- [YOUR GOAL] Exactly the lines from the one containing "Step 4. V54W" through the one containing "F102Y against target N30, V31, W32 and I45." in the listing below are to be copied, with the pictures left out.

- [DATA]

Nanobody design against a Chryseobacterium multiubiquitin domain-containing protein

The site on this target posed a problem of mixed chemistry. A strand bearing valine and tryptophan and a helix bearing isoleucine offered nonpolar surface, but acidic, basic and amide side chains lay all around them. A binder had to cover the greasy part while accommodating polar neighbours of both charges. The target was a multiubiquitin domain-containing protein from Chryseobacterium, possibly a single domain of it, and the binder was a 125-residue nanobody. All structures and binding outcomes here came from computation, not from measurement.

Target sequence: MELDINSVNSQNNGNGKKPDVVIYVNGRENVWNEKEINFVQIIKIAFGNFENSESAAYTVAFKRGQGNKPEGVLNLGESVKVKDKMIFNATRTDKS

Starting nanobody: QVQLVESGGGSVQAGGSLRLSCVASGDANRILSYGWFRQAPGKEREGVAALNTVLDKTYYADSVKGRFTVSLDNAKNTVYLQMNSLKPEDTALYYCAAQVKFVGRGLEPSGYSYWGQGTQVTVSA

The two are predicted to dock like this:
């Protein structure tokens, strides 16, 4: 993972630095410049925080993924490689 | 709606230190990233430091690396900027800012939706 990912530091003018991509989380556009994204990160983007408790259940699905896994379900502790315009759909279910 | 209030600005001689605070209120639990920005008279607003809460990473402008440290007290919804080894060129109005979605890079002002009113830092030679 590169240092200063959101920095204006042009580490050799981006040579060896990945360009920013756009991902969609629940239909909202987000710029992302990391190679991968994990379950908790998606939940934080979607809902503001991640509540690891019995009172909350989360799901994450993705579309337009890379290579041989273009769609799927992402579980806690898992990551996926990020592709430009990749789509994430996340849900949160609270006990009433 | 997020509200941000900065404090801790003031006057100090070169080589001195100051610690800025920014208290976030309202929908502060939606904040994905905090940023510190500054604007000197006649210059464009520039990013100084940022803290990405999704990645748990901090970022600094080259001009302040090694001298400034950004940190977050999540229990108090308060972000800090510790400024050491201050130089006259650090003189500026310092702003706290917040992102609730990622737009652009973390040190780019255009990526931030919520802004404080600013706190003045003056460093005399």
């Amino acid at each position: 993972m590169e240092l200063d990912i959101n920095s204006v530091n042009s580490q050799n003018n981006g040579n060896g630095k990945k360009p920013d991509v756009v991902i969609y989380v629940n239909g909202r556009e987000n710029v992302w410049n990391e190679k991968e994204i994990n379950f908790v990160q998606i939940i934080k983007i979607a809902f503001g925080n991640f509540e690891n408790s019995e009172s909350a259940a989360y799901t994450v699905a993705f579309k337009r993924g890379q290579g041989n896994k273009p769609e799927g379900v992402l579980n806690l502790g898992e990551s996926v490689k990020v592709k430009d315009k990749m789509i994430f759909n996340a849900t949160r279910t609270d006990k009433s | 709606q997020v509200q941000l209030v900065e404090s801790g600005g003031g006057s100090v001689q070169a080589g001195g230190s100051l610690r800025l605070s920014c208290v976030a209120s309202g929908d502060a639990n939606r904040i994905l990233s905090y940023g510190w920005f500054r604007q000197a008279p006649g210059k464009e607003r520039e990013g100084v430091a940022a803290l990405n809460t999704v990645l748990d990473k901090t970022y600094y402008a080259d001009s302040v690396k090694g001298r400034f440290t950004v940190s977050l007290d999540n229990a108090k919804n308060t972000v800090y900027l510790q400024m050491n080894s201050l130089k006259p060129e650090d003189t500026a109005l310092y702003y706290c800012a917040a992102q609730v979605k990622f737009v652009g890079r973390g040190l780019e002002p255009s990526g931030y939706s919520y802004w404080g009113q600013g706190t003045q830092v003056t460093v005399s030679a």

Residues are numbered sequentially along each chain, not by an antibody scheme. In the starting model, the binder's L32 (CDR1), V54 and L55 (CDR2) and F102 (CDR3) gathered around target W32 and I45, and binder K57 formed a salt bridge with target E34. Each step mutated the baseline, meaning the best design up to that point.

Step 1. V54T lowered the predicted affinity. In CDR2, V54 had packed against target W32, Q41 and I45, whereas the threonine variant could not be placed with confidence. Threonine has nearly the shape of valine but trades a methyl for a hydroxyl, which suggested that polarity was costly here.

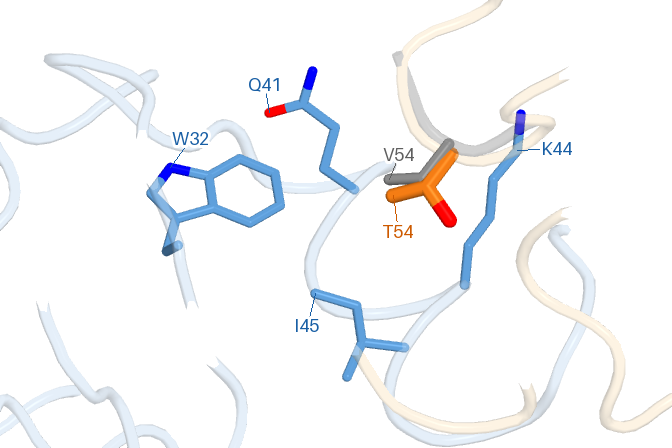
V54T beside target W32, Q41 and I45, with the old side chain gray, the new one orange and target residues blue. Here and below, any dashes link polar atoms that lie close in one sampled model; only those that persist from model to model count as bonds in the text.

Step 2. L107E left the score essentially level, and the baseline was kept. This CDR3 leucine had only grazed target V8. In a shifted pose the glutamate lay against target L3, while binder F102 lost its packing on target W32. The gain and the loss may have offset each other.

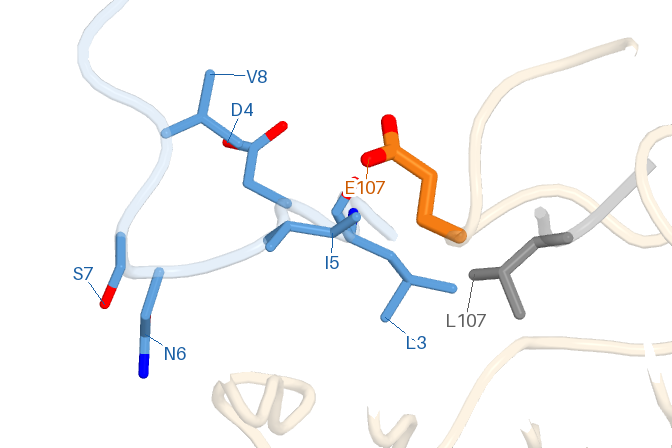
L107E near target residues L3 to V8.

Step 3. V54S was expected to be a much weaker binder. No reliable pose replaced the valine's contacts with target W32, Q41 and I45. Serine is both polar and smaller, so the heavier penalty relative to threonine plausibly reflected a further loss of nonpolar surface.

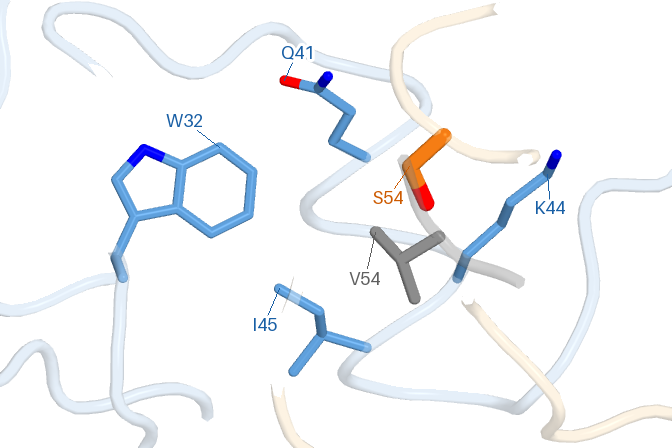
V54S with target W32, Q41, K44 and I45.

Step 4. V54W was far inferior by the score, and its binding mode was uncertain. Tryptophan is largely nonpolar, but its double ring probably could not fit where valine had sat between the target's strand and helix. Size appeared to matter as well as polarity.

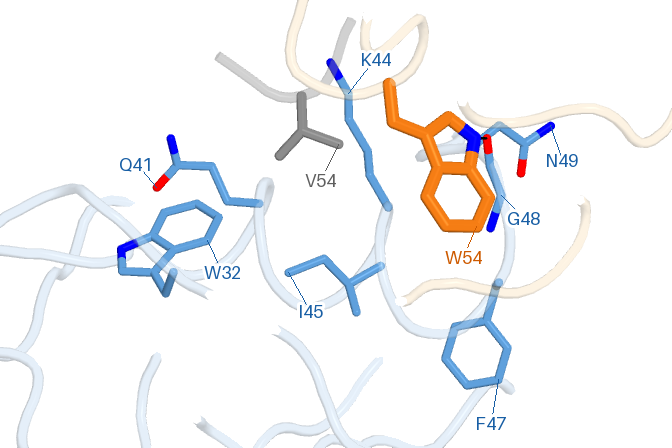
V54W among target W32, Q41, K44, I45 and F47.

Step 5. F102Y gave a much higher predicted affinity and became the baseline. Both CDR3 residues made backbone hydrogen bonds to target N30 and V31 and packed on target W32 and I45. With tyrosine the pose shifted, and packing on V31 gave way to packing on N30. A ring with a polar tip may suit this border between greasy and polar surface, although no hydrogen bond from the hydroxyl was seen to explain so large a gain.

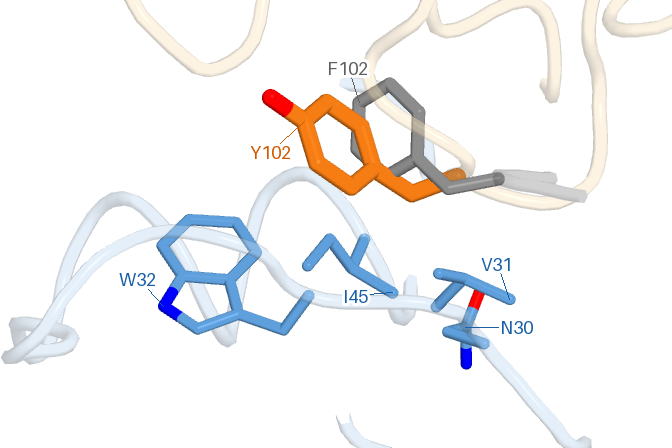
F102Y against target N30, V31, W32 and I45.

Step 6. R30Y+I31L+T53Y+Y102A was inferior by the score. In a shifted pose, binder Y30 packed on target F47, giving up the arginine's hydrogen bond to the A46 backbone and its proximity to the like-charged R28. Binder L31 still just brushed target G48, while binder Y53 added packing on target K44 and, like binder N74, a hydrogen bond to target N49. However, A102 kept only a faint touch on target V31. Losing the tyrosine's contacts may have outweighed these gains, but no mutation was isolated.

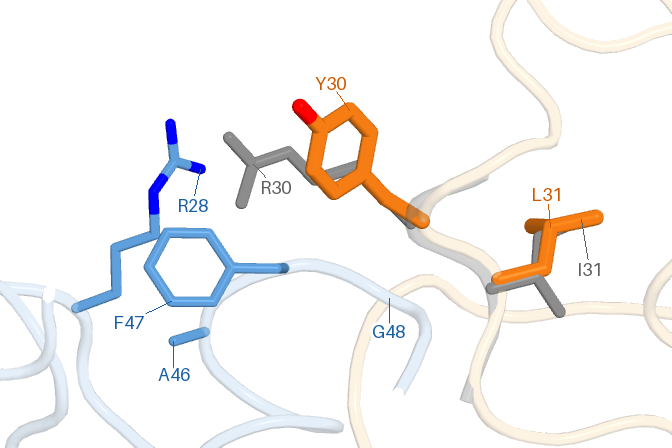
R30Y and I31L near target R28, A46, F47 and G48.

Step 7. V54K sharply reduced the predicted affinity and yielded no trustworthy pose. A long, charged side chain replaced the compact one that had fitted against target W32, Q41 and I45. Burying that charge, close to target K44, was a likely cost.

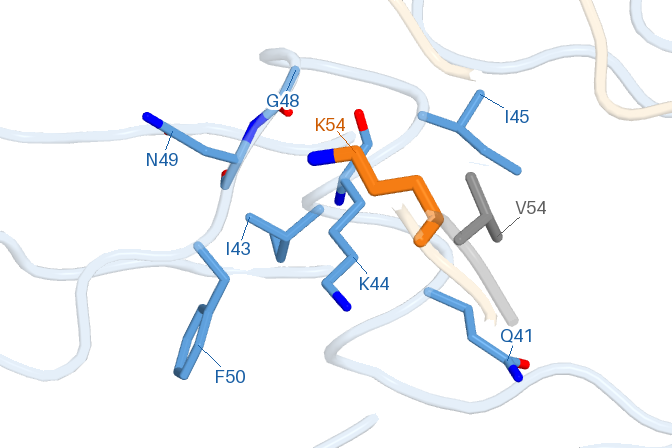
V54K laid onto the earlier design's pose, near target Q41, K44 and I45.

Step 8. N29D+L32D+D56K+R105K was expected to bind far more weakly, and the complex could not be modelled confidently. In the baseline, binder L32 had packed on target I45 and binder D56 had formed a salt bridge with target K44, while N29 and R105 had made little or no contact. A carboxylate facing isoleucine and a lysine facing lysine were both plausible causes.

- [YOUR SOLUTION]
Step 4. V54W was far inferior by the score, and its binding mode was uncertain. Tryptophan is largely nonpolar, but its double ring probably could not fit where valine had sat between the target's strand and helix. Size appeared to matter as well as polarity.

V54W among target W32, Q41, K44, I45 and F47.

Step 5. F102Y gave a much higher predicted affinity and became the baseline. Both CDR3 residues made backbone hydrogen bonds to target N30 and V31 and packed on target W32 and I45. With tyrosine the pose shifted, and packing on V31 gave way to packing on N30. A ring with a polar tip may suit this border between greasy and polar surface, although no hydrogen bond from the hydroxyl was seen to explain so large a gain.

F102Y against target N30, V31, W32 and I45.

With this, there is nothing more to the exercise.